Being a good "citizen" doesn't require being a "citizen?" Really? This is huge, hey I know let's just tear down the border because that way all cultures will be the same, what could be more just than that?

This deconstruction of the value of citizenship drives me nuts. I'm an American, I'm proud to be an American, I make no bones about it. If that makes me an anachronism, I'm okay with that.

And ANY move to make this country into something other than America is not open to debate, not with me anyway.
"The way to get the argument going that immigrants need more rights is to look at the way they live at the local level," said T. Alexander Aleinikoff, dean of the Georgetown University Law Center and a former immigration attorney in the Clinton administration.

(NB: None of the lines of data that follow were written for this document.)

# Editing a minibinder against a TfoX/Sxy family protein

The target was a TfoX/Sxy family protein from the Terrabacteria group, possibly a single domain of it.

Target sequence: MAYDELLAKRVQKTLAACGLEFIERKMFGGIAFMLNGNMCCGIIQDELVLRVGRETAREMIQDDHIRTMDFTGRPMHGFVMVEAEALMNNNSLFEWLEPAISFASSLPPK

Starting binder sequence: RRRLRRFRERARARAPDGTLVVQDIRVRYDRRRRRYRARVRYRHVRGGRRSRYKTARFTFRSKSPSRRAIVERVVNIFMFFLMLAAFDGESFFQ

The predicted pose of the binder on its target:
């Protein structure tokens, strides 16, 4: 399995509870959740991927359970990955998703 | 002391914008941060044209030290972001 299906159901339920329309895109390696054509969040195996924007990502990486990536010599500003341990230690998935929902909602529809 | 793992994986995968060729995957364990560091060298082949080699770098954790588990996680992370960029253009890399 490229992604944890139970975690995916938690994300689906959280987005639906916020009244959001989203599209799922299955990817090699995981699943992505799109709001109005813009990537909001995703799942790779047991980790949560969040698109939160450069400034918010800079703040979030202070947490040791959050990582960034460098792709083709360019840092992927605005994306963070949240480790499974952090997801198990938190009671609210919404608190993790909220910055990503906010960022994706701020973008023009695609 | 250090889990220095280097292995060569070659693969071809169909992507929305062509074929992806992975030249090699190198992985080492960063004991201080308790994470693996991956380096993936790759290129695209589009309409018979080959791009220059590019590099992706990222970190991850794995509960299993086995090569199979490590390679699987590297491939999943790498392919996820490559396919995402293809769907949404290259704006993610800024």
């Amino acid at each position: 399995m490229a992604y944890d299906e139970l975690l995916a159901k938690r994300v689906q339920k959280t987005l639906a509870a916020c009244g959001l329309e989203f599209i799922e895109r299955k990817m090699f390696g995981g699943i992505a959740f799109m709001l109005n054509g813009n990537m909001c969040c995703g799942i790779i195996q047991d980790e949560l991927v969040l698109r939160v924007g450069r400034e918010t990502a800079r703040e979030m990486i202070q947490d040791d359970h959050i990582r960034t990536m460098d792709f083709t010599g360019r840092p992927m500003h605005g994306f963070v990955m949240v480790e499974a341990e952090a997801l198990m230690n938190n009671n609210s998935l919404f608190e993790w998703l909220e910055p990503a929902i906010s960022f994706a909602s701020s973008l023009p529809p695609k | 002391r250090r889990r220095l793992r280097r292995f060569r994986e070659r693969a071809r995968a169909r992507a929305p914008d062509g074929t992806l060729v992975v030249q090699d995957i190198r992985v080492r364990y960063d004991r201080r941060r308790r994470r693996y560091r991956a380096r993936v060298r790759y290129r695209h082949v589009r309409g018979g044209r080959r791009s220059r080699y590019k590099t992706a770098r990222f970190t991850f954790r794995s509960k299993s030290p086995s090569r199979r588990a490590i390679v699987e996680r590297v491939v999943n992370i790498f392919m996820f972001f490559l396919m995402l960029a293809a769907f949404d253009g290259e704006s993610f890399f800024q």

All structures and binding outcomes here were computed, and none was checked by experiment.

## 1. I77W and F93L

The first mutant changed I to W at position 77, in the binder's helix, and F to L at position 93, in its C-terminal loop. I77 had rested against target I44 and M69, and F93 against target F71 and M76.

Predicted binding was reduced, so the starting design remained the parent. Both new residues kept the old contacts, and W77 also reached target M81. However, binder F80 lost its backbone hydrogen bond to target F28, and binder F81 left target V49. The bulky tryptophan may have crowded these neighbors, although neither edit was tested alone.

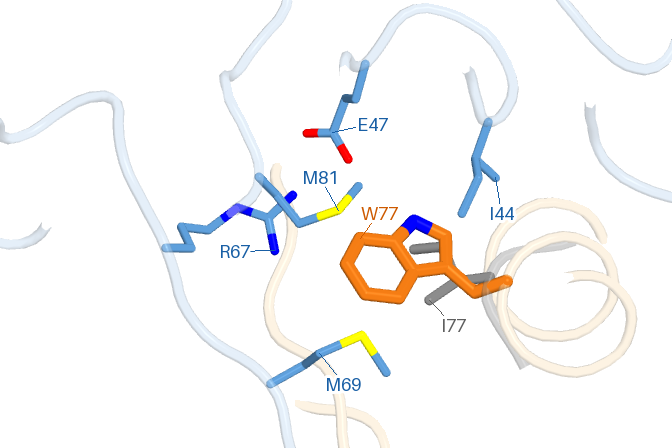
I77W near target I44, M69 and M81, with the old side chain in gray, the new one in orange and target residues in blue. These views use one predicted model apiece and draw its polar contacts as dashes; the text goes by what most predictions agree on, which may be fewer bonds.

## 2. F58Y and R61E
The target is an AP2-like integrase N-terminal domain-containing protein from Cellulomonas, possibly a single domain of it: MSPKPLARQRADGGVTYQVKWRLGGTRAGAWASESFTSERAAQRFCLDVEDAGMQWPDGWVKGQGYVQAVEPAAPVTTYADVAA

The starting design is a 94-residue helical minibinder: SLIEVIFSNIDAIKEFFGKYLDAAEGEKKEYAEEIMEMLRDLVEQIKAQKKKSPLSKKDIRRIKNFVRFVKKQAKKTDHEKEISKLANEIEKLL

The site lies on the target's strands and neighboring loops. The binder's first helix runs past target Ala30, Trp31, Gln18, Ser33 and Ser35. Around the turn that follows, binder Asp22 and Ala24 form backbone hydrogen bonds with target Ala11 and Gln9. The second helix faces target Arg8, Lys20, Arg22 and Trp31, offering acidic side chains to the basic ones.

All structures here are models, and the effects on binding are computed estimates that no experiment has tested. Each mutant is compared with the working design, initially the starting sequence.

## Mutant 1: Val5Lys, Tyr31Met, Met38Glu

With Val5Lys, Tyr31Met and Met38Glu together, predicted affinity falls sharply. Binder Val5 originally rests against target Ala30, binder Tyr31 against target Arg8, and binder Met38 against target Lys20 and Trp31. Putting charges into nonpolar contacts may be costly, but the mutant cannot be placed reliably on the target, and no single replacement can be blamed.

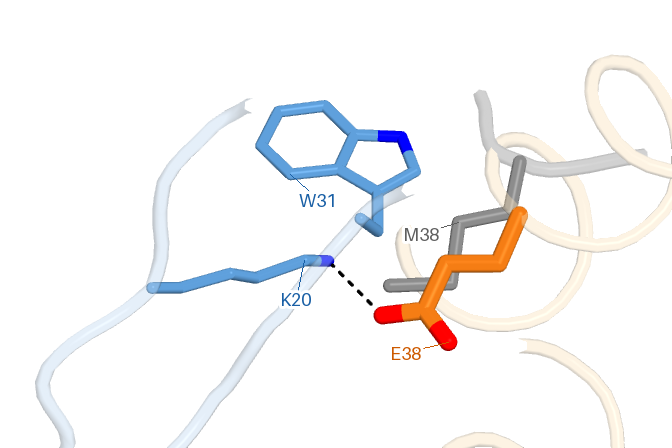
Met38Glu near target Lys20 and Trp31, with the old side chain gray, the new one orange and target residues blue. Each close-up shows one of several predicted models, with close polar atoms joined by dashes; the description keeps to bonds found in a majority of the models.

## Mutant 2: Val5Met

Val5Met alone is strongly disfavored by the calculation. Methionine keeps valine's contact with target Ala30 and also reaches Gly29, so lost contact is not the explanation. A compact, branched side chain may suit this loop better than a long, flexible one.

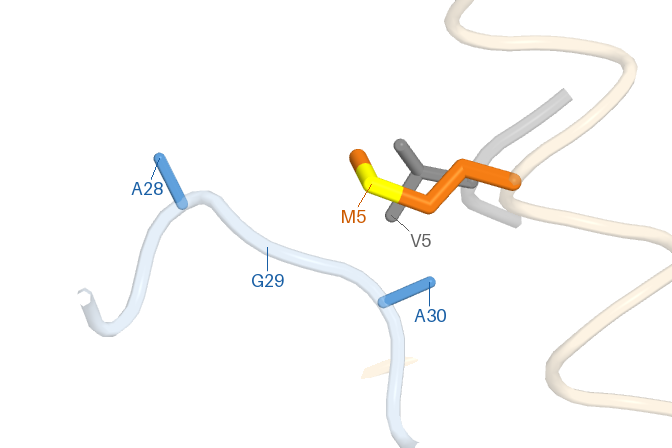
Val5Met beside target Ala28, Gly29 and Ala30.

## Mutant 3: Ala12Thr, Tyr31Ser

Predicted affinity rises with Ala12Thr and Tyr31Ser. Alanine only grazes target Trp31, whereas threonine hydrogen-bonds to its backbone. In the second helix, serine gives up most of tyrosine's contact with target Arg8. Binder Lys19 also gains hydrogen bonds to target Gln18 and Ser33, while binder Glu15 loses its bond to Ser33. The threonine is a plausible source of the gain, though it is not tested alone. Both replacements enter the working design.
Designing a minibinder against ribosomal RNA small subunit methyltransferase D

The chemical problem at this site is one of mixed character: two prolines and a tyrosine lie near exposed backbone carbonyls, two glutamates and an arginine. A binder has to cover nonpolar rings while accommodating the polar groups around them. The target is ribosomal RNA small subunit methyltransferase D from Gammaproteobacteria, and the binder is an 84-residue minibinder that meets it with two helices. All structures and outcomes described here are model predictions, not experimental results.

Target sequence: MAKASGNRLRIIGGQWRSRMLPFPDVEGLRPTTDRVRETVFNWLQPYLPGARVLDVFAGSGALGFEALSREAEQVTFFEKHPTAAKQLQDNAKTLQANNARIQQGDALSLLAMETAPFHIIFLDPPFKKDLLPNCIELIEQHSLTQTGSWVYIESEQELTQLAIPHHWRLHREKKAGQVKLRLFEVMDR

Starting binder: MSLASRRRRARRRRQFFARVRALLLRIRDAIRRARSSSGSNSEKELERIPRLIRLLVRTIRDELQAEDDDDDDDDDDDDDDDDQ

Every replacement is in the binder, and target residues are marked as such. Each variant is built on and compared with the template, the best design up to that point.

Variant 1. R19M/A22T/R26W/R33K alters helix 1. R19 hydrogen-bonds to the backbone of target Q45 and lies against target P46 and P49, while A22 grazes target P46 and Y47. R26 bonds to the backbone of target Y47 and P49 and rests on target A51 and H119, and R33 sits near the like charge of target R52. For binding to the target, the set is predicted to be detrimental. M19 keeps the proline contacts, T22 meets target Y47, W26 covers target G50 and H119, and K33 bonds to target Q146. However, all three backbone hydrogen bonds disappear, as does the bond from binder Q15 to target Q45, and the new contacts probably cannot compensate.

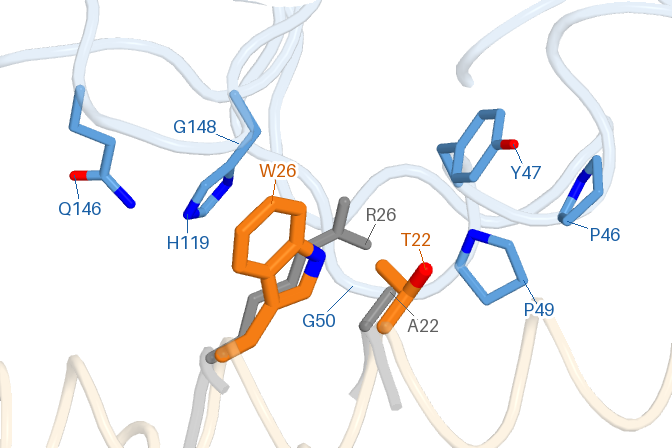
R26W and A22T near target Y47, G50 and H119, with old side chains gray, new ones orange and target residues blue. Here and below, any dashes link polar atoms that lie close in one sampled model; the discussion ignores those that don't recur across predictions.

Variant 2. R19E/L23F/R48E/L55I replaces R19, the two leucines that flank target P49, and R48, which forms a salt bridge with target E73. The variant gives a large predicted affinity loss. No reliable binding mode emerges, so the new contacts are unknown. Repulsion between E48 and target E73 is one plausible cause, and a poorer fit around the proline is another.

Aleinikoff pointed to the involvement of U.S. immigrants - whether legally or illegally -- in local schools, communities and even state politics.
I tremble for the future of this country if lying, raving asshats like this have held positions of power. Yes, ILLEGAL immigrants have become involved in all these things. They're not supposed to have and had our government done it's damn job they wouldn't have been. I want to talk to the person who approves of illegal aliens voting, or making school choices for children in this country. I don't see it, I really don't see it.

Immigrants need more rights? More rights than who? Citizens? Or is that an impolitic question? I'll run through this again briefly for the brain damaged who may be joining us late. Illegal aliens have no civil rights in this country. This isn't even complicated. None, nada, zero, zilch. Civil rights are only for citizens unless we're prepared to redefine citizenship in a way that will require me to run and fetch my shootin' iron.

I'll just leave you with this...
The two-day conference explored the idea that being a good citizen does not necessarily require citizenship.